RP: It comes in several different ways – one is the data, and how we access the data and make it available for analytics, be that either internal data, partner data or publicly available data. How do we have data that's of the right quality, and is annotated in the right way for us to be able to use intentionally to both train algorithms and then to use in analysis? That's very important. Then there are areas such as data security and privacy, and how we make sure that we are doing this in the right way, particularly in protecting sensitive patient data and being compliant with regulations.


SW: What are your aspirations for AI in drug discovery in the future? Where do you think this could take us?

RP: My vision for the future is that this just becomes the normal way of working. For example, no longer will we talk about digital organization or an AI function in a company – it will be used as seamlessly as we today use things like Microsoft Office. Or even how we are now routinely video conferencing, whereas before, this would have been quite an exotic thing to do – now it's just the day-to-day.

I think that's how AI will be used in drug discovery; it will become part of what we do and very normal. That will come through seamless integration, especially between the wet lab and the dry lab in silico; that's where the real value will be created.
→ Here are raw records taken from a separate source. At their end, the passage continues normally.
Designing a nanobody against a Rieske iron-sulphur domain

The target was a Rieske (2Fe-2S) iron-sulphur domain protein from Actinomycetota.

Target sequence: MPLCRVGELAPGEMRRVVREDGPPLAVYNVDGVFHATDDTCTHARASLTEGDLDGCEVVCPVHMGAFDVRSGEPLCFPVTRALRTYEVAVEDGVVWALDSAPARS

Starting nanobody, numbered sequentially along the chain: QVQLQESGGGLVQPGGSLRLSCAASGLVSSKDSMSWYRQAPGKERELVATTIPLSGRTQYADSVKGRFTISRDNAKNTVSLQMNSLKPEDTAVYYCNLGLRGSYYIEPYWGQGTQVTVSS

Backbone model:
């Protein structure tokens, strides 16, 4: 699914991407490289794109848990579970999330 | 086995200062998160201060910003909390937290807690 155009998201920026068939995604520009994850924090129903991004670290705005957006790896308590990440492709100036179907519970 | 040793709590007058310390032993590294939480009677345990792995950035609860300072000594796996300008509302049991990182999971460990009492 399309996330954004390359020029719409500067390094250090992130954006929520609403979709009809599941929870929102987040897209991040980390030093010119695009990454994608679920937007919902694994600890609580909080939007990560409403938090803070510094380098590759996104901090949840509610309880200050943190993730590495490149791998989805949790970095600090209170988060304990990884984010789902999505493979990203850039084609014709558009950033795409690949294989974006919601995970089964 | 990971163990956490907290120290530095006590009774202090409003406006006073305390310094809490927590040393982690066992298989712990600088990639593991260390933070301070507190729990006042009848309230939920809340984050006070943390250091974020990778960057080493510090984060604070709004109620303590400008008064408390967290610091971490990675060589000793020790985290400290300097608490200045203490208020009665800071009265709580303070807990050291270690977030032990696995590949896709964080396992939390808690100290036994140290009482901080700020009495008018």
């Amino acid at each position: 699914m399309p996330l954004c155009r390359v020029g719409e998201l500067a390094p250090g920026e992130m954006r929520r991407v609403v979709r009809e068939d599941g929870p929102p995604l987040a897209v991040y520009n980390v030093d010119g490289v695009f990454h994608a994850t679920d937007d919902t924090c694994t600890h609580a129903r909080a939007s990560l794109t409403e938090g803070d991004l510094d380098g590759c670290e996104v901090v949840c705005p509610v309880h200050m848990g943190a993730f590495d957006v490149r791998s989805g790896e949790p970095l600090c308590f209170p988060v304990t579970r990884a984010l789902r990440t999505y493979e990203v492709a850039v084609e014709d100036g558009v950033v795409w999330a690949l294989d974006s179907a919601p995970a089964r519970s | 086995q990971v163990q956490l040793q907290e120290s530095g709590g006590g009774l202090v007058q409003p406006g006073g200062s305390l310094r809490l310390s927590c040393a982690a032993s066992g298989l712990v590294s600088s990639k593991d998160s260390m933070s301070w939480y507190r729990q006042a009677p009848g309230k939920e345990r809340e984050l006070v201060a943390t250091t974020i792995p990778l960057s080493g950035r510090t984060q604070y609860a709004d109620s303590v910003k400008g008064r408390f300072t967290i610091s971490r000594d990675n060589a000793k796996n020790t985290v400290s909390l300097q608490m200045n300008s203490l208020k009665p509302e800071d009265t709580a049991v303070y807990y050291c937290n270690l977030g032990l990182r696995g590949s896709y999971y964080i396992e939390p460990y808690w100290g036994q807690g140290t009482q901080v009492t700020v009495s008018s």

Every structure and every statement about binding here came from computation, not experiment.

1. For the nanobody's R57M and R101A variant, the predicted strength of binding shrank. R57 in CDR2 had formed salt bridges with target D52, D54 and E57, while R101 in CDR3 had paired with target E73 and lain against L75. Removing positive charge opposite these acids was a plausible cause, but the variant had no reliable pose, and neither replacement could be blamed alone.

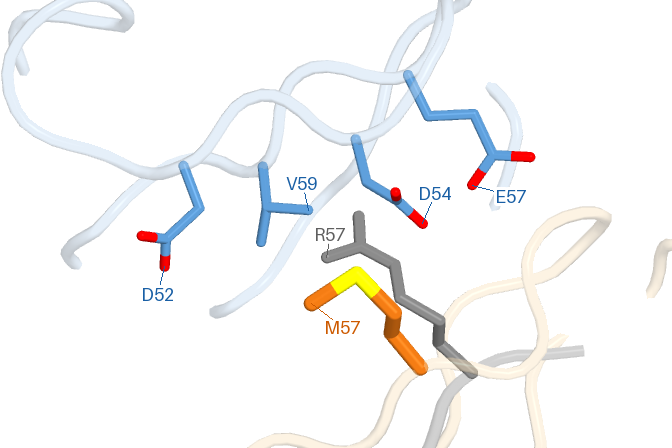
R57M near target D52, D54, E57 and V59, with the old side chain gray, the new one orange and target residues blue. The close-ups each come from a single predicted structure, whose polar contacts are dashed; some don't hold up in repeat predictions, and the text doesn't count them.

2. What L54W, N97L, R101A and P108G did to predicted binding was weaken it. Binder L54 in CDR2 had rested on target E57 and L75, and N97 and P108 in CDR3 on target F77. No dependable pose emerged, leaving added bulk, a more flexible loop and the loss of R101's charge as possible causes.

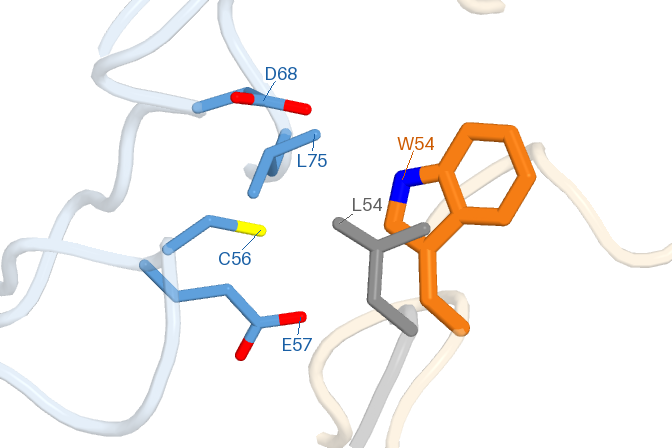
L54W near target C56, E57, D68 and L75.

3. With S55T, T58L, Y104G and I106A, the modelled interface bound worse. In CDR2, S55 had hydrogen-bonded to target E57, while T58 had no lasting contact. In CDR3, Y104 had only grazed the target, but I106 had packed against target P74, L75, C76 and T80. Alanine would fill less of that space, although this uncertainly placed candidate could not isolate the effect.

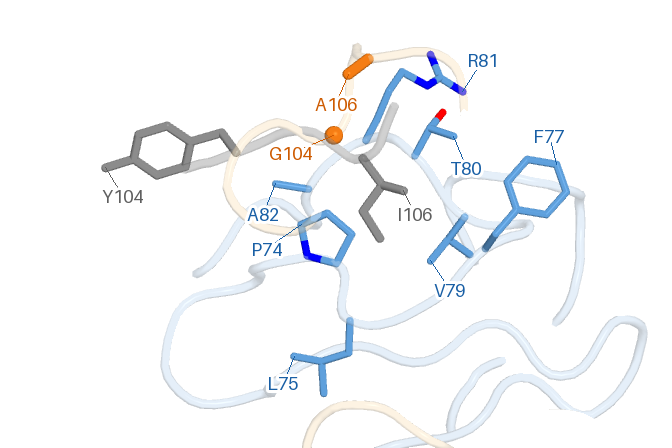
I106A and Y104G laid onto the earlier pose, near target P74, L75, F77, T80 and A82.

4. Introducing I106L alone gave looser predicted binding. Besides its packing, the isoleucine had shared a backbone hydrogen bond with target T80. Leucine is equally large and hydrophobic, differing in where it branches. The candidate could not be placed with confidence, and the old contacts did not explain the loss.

SW: Is there anything else that you’d like to highlight?

RP: This is such a fast-moving field, so the best thing that you can do is to be agile and adaptable. I think having a vision for the future is great, but I'm not entirely sure how we get there. Therefore, as this evolves quickly, how do we set ourselves up for success to be agile and not constrain the power of AI, especially in early research? How do we free the AI to be able to impact discovery? How do we apply the appropriate risk and framework to some areas, such as patient-facing AI where it naturally needs to be more regulated? But also, how do we free it in other areas to be able to maximize its potential? The danger is applying blanket restrictions on everything that will limit innovation.

Additionally, collaboration is key. As it's moving so fast, it’s important to collaborate to understand where it's making a difference but also to share risk and reward.

Dr. Roger Palframan was speaking to Dr. Sarah Whelan, Science Writer for Technology Networks.

About the interviewee:

Roger Palframan is the head of US Research at UCB, where he has led the development of the company’s gene therapy research platform and is responsible for developing UCB’s US research capabilities. He holds a PhD in immunology from Imperial College London and was a Wellcome Trust Postdoctoral Fellow at Harvard Medical School.